Bagaimana dengan kasus yang kedua? Penulis garis bawahi, kasus yang kedua adalah konten pendidikan agama. Berarti secara awam kita sebut ini masalah akhlak, sikap, dan keyakinan. Dimana tujuan dari konten agama diberikan di semua satuan pendidikan adalah meghasilkan SDM yang berakhlak mulia. Dan ini tidak bisa dinilai dengan menggunakan domain kognitif (C1-C6). Dalam bukunya tentang taksonomi pendidikan, tidak semua konten bisa dinilai dengan taksonomi kognitif (saja). Apalagi yang menyangkut masalah akhlak. Terang saja, ditempat teori ini dilahirkan memang tidak mengenal adanya pelajaran agama di sekolah.
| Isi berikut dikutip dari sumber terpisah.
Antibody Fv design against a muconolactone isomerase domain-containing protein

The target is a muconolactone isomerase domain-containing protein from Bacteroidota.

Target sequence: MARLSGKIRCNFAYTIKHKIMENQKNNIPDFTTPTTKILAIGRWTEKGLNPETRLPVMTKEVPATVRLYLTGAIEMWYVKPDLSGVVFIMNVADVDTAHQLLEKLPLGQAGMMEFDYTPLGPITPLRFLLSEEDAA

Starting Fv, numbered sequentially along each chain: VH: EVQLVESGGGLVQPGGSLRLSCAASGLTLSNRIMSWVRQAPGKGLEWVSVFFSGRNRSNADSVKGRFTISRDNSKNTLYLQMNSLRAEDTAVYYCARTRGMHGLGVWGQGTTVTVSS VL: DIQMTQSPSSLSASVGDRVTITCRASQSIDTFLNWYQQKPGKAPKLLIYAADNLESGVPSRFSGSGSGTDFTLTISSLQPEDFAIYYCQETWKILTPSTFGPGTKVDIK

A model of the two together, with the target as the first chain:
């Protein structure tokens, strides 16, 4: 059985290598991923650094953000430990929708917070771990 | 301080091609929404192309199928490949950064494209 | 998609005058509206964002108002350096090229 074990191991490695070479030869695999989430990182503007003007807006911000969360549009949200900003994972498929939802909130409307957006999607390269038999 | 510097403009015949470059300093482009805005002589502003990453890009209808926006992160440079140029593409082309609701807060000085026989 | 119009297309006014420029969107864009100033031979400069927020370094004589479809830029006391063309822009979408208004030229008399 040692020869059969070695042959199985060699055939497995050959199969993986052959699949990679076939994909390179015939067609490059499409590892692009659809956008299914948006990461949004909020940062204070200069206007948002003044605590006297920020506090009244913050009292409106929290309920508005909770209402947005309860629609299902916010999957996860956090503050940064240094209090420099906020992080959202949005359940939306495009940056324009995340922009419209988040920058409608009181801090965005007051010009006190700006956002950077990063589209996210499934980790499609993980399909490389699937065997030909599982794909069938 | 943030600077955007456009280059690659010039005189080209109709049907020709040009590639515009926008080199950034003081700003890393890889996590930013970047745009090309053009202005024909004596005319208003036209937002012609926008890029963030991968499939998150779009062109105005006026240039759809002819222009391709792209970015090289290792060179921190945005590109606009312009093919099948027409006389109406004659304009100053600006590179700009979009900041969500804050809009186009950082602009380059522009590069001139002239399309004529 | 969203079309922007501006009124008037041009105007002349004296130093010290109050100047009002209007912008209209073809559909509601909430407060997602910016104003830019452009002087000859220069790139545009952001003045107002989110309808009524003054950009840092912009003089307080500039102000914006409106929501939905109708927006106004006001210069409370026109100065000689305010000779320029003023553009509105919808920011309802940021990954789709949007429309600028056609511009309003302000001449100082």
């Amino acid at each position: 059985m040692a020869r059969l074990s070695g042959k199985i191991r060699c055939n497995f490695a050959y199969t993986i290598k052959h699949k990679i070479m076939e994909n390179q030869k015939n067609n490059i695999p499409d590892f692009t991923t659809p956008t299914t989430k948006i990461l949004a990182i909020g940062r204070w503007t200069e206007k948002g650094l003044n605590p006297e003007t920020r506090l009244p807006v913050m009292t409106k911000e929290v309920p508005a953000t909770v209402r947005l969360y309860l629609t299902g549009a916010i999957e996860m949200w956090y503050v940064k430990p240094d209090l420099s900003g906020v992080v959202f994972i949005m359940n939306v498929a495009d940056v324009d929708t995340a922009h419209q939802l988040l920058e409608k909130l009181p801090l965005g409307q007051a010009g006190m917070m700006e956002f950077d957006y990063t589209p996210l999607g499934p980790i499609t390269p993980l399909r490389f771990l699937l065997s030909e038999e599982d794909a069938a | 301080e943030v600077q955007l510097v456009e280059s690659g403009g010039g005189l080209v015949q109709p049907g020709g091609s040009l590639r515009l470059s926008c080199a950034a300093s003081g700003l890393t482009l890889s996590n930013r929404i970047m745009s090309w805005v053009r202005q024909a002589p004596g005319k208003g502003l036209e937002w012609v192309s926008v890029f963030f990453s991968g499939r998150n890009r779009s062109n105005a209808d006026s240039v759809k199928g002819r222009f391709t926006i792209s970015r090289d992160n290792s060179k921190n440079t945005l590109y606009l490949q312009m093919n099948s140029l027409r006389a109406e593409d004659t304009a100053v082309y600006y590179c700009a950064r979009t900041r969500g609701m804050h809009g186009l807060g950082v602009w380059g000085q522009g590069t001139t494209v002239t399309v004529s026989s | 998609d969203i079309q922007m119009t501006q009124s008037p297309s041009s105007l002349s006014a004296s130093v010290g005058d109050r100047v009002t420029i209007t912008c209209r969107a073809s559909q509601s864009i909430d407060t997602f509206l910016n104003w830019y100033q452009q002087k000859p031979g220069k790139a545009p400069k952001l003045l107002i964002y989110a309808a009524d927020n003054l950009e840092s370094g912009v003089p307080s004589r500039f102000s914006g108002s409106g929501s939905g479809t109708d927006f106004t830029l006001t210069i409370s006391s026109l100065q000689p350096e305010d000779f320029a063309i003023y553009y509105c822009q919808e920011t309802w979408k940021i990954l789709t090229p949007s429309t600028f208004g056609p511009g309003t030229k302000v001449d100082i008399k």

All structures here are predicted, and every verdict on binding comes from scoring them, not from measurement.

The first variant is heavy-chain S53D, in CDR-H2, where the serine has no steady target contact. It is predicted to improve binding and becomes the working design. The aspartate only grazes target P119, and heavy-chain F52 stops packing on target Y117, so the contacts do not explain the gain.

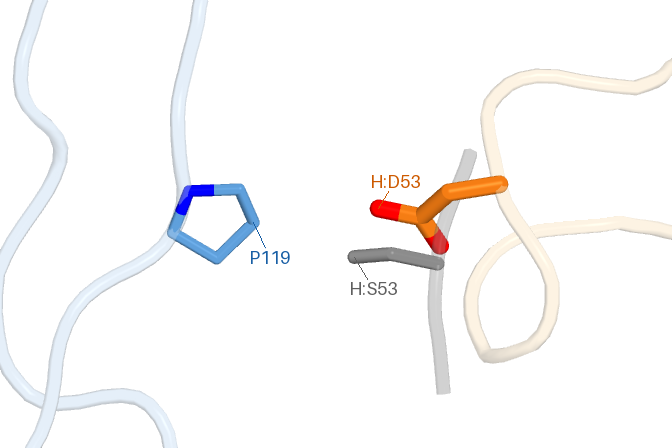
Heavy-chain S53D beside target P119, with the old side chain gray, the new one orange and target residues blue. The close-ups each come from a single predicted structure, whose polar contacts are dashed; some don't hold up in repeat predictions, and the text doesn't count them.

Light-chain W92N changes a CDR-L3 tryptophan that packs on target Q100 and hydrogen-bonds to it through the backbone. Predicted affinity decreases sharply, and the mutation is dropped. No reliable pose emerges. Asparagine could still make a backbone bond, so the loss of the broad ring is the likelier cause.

Kemudian akan muncul pertanyaan apakah pebelajar yang bisa menyebutkan sifat-sifat dari atma dikatakan berakhlak? Jelas, ini tidak bisa dinilai dengan taksonomi kognitif tetapi dapat menggunakan taksonomi afektif.
Ketika kita masih melakukan pembelajaran asal mengajar dan asal tercapai target silabus, tanpa memperhatikan dan berjalan dengan landasan teori yang ada, maka sakitnya tuh di masa depan generasi emas Indonesia.